CSF protein levels at diagnosis may help predict MS long-term outcomes
Findings could help development of individualized treatment protocols
Levels of proteins in the liquid that surrounds the brain and spinal cord, called the cerebrospinal fluid (CSF), can help predict disease activity and disability worsening for people with multiple sclerosis (MS), a study reports.
“We identified several promising protein biomarkers which could be used to predict short-term activity and long-term disease progression in newly diagnosed MS,” the study’s researchers wrote in “Proteomics reveal biomarkers for diagnosis, disease activity and long-term disability outcomes in multiple sclerosis,” which was published in Nature Communications.
Researchers and clinicians are working to develop more personalized treatment strategies for MS. But this requires being able to accurately predict the risk of future disease activity and identifying reliable markers has been challenging.
A research team led by scientists in Sweden analyzed levels of 1,463 proteins in the CSF and plasma (the liquid component of blood) from 143 people with early-stage MS and 43 people without MS to find new disease markers. The samples were collected from patients at two centers in Sweden. The researchers analyzed data from MS patients and healthy controls at one center (the discovery cohort), then tested whether the same patterns were present in people at the other center (the replication cohort).
“We consistently used the same … MS cohorts from two different sites and allowed no retraining of any prediction model parameters in the replication cohort, thus increasing the generalizability and ability for successful replication of models also in other cohorts,” the researchers said.
Analyzing protein levels
Fifty-two proteins were found at significantly different levels in CSF between MS patients and healthy people in the discovery cohort, and 23 of them showed consistent results in the replication cohort. Many of these proteins have been linked with MS, said the researchers, who then conducted statistical tests to see how well protein levels could differentiate between people with or without MS.
The researchers used a statistical measure called the area under the receiver operating characteristic curve, or AUC, which assesses how well a particular test can discriminate between two groups. AUC values range from 0.5 to 1, with higher scores reflecting a better ability to accurately differentiate the groups.

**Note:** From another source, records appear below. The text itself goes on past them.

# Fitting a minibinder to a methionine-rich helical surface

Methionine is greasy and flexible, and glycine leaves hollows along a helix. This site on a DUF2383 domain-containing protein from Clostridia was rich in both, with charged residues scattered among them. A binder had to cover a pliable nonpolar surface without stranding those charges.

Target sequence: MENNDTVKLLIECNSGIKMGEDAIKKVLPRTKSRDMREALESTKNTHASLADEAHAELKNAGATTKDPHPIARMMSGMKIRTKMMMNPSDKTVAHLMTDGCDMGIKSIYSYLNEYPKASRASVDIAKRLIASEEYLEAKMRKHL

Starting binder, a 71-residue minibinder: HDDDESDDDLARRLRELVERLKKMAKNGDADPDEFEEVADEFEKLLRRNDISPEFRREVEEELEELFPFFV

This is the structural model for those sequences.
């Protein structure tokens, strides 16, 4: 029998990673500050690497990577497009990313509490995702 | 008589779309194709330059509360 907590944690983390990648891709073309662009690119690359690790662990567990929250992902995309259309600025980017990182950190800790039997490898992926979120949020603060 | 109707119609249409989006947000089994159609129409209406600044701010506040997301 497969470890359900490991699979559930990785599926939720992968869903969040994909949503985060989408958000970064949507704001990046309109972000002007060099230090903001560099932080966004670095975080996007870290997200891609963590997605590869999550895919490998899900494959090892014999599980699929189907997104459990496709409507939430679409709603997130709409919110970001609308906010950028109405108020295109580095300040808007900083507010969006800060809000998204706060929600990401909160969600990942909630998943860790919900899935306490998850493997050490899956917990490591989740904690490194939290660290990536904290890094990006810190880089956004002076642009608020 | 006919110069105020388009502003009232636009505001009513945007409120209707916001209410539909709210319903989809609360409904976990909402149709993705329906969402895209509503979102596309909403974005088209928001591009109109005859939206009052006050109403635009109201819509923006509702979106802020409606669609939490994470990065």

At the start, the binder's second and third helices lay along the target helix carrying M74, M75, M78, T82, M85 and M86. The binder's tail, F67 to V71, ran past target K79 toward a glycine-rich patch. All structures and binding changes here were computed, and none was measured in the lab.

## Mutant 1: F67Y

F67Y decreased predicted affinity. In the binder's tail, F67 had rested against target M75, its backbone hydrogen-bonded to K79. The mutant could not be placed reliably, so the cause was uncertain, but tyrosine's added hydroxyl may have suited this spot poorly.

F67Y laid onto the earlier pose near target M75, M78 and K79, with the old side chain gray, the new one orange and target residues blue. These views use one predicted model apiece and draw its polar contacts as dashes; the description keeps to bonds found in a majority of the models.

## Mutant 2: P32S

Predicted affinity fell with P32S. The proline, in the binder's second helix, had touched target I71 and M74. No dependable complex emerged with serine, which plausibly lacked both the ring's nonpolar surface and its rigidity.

Based on CSF levels of the identified proteins, people with MS could be distinguished from healthy people with an AUC of up to 0.99 in the discovery cohort and 0.87 in the replication cohort.
Predicting disease activity
Many of the proteins with the clearest discriminatory power are related to the activation of B-cells, a type of immune cell known to be involved in MS, said the researchers, who then looked for protein markers that could identify the risk of short-term disease activity, namely whether patients achieved no evidence of disease activity-3 (NEDA-3) at two years after the samples were taken. Achieving NEDA-3 means a person has had no relapses, no substantial disability worsening, and no new signs of MS activity on MRI scans.
To calculate the accuracy of markers for predicting disease activity, the researchers again used the AUC, but this time to see if patients achieved NEDA-3.
A well-established marker of nerve damage called neurofilament light chain (NfL) showed the highest accuracy for detecting NEDA-3, with an AUC of 0.75 in the discovery cohort and 0.77 in the replication cohort.
Certain immune molecules in the CSF accurately detected people with and without NEDA-3, but no blood proteins could significantly distinguish the two groups.
The researchers also looked at longer-term disability progression activity, as measured by an age-adjusted disability measure called the age-related MS score (ARMSS) over at least three years of follow-up.
A mathematical model using patients’ age and levels of NfL and 10 other proteins that were differentially produced in patients and healthy individuals — namely CXCL13, LTA, FCN2, ICAM3, LY9, SLAMF7, TYMP, CHI3L1, FYB1, and TNFRSF1B — showed statistically significantly associations with ARMSS scores in both cohorts.
While protein levels in CSF were largely accurate for identifying MS and predicting disease activity, plasma protein levels generally didn’t show statistically meaningful associations, except for a moderate association between serum NfL levels and long-term disability scores.
If these results can be verified, having a set of CSF proteins that can predict long-term disease disability progression could help doctors develop “individualized treatment protocols to avoid both over- and under-treatment in terms of drug efficacy, which is highly relevant with respect to risk of side-effects as well as costs,” the researchers said.